Go through the entries below and copy every line that holds the word "Throughout".
___ Data extracts ___
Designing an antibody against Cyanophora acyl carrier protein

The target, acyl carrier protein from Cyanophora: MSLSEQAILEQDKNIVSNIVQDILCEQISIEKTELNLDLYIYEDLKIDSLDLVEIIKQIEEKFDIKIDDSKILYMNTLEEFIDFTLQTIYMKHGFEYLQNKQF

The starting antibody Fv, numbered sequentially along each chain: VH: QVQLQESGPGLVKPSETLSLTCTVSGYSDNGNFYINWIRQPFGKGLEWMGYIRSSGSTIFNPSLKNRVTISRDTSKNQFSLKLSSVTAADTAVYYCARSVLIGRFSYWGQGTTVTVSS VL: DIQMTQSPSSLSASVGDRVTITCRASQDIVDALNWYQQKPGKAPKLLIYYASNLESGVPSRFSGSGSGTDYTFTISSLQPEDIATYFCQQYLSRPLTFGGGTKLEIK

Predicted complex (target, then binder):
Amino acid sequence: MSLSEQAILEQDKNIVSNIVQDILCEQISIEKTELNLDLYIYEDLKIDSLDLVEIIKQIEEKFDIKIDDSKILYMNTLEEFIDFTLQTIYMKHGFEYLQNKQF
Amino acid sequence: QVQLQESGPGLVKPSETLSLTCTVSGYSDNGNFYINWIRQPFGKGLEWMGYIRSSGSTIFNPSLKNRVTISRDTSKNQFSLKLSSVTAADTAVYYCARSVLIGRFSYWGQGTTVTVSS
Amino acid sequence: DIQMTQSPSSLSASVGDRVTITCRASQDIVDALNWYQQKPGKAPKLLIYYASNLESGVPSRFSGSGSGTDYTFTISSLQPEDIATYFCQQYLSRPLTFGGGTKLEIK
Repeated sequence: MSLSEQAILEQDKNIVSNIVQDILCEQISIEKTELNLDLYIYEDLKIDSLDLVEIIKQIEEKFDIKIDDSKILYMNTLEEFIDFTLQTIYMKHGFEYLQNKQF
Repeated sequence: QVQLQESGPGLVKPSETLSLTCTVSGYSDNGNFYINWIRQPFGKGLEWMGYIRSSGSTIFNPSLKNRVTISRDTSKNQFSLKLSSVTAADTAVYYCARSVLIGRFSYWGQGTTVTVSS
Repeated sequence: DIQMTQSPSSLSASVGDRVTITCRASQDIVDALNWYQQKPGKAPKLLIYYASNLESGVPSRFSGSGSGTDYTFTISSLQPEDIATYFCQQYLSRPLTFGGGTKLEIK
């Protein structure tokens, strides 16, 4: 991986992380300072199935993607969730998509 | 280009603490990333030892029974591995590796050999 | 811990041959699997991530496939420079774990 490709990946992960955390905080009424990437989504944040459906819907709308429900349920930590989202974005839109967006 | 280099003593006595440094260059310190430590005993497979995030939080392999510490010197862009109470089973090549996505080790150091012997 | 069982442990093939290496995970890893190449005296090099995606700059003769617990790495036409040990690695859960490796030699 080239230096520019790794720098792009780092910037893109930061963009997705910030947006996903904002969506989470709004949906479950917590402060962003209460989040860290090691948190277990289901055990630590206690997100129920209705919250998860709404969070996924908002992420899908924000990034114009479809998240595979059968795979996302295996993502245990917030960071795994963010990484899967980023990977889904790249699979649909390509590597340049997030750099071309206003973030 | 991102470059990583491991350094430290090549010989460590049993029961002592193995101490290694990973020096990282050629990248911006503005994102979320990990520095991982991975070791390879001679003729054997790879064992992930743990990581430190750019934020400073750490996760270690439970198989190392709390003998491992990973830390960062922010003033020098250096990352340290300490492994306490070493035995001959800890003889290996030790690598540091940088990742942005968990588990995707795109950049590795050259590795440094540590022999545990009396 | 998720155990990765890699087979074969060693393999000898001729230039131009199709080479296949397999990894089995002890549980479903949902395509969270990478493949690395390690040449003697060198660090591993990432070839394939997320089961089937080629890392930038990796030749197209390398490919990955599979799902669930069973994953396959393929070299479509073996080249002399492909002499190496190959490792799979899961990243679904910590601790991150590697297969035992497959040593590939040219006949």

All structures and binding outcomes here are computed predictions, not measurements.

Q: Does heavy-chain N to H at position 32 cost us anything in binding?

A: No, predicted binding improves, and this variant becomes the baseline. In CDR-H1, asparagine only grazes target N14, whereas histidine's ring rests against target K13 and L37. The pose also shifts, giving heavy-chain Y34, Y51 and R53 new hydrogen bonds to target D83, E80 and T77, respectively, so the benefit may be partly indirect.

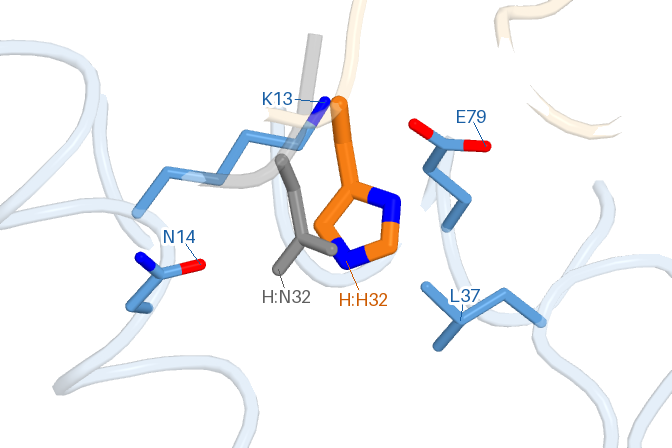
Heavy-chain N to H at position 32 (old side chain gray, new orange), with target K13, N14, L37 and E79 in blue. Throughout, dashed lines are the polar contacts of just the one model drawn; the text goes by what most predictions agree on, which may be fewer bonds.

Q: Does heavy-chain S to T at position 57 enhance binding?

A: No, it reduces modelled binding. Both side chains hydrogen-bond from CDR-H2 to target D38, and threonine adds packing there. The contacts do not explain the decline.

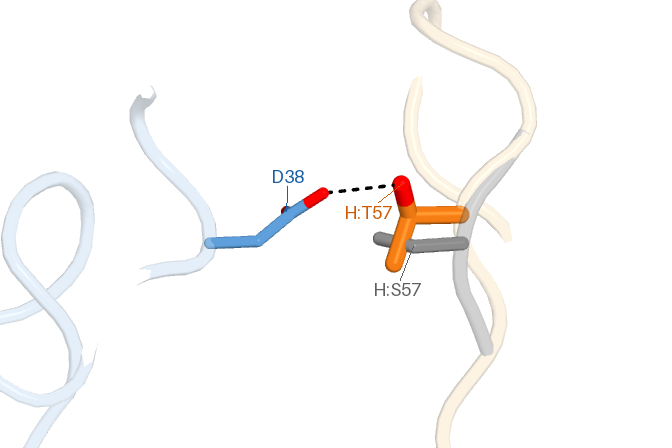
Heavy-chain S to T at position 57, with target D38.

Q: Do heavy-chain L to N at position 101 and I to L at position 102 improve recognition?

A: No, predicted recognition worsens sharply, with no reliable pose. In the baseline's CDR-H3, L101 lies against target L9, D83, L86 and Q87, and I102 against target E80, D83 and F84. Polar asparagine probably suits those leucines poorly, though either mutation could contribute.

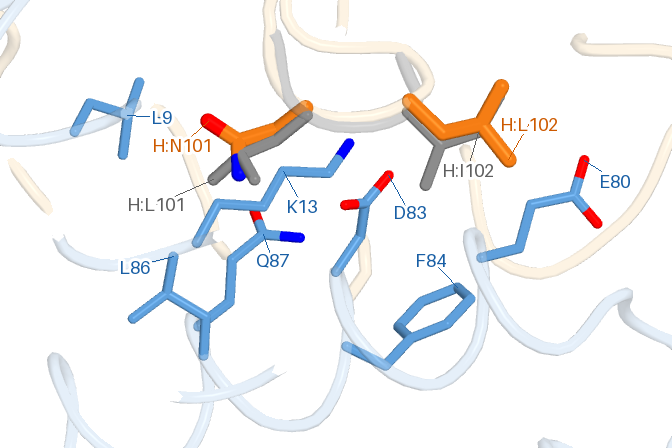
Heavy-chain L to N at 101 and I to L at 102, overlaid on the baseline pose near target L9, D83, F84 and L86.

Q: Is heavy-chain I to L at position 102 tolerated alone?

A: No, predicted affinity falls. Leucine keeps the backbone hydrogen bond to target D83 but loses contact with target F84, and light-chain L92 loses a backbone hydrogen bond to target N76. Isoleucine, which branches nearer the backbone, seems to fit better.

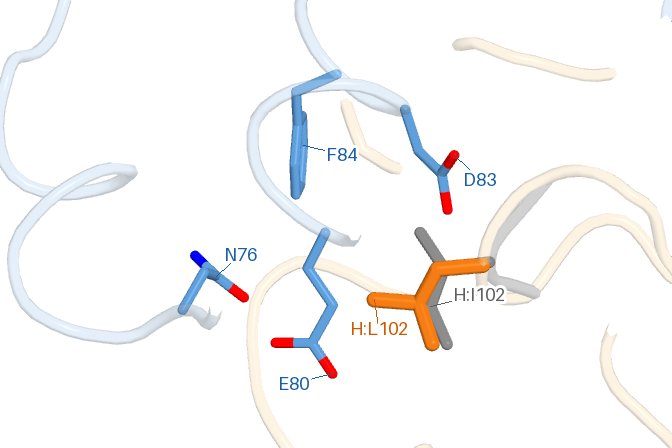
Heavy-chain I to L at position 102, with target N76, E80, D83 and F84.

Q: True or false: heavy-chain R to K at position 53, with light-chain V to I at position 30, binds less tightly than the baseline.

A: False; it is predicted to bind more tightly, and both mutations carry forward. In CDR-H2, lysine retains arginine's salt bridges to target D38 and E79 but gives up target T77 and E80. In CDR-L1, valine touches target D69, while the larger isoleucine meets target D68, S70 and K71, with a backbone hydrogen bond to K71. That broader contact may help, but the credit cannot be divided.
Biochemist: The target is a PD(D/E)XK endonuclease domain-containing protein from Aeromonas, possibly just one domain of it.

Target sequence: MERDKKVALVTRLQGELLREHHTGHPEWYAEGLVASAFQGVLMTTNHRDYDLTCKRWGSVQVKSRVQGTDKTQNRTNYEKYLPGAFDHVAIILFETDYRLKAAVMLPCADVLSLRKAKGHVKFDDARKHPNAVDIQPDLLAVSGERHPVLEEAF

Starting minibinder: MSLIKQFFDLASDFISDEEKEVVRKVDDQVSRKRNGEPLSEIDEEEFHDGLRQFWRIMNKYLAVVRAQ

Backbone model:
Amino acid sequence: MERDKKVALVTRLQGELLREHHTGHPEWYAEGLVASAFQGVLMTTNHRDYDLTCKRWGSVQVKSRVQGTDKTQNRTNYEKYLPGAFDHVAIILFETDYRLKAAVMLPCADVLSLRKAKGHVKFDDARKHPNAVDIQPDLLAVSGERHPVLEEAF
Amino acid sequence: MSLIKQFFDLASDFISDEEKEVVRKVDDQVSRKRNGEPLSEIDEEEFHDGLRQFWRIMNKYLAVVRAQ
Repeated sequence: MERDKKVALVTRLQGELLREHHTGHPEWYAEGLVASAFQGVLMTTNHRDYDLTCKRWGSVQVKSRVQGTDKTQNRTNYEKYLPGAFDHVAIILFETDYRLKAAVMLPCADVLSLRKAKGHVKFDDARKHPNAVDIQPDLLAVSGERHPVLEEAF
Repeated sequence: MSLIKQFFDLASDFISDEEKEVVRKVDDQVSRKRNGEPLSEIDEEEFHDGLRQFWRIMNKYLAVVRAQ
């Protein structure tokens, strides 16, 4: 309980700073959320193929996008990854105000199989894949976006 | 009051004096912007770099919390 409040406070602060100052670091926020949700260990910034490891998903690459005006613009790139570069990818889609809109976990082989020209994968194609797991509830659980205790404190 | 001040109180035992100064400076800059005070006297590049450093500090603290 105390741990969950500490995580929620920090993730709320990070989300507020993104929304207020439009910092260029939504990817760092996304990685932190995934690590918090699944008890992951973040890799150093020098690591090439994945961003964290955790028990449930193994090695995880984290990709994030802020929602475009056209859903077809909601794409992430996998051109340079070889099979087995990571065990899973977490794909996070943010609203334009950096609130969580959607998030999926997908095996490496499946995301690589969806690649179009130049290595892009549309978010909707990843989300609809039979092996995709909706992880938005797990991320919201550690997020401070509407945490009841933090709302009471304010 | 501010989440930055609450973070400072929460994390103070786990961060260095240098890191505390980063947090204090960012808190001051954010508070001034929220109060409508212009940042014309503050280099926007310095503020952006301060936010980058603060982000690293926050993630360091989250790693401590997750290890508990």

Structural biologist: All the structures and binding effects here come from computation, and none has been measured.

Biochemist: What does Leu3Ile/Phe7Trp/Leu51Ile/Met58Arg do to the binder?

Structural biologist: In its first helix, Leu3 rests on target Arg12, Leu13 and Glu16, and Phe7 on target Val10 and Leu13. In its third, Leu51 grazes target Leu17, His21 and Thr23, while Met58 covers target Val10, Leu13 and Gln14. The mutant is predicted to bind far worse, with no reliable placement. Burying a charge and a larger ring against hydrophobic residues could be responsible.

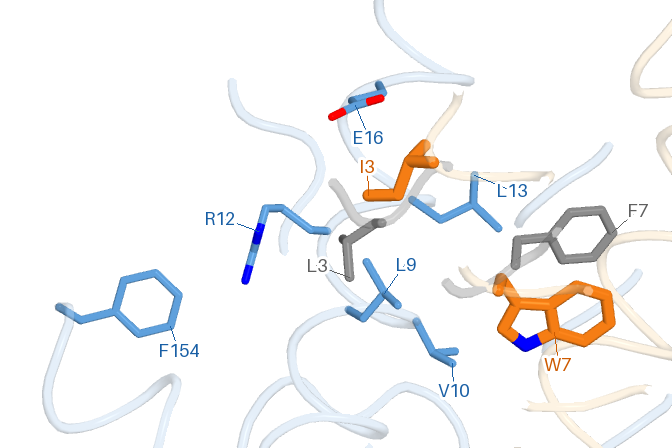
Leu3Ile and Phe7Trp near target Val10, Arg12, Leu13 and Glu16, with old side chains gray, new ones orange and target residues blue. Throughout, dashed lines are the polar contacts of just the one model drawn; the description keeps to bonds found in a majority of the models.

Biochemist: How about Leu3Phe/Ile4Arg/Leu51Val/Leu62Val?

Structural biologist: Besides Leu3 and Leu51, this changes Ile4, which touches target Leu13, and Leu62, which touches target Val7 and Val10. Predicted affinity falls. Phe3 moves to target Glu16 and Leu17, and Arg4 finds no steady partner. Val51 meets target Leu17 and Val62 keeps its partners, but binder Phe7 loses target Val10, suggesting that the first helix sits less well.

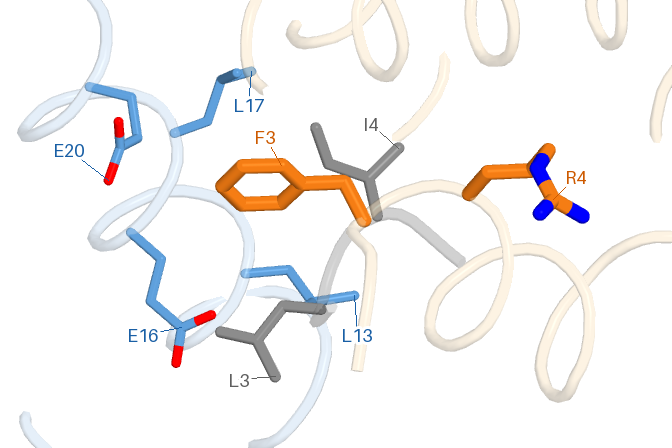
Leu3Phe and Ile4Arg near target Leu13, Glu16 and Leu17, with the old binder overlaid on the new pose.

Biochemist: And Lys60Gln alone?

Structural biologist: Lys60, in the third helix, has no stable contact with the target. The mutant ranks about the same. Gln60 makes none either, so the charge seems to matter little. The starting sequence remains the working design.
___
**Task answer**
Heavy-chain N to H at position 32 (old side chain gray, new orange), with target K13, N14, L37 and E79 in blue. Throughout, dashed lines are the polar contacts of just the one model drawn; the text goes by what most predictions agree on, which may be fewer bonds.
Leu3Ile and Phe7Trp near target Val10, Arg12, Leu13 and Glu16, with old side chains gray, new ones orange and target residues blue. Throughout, dashed lines are the polar contacts of just the one model drawn; the description keeps to bonds found in a majority of the models.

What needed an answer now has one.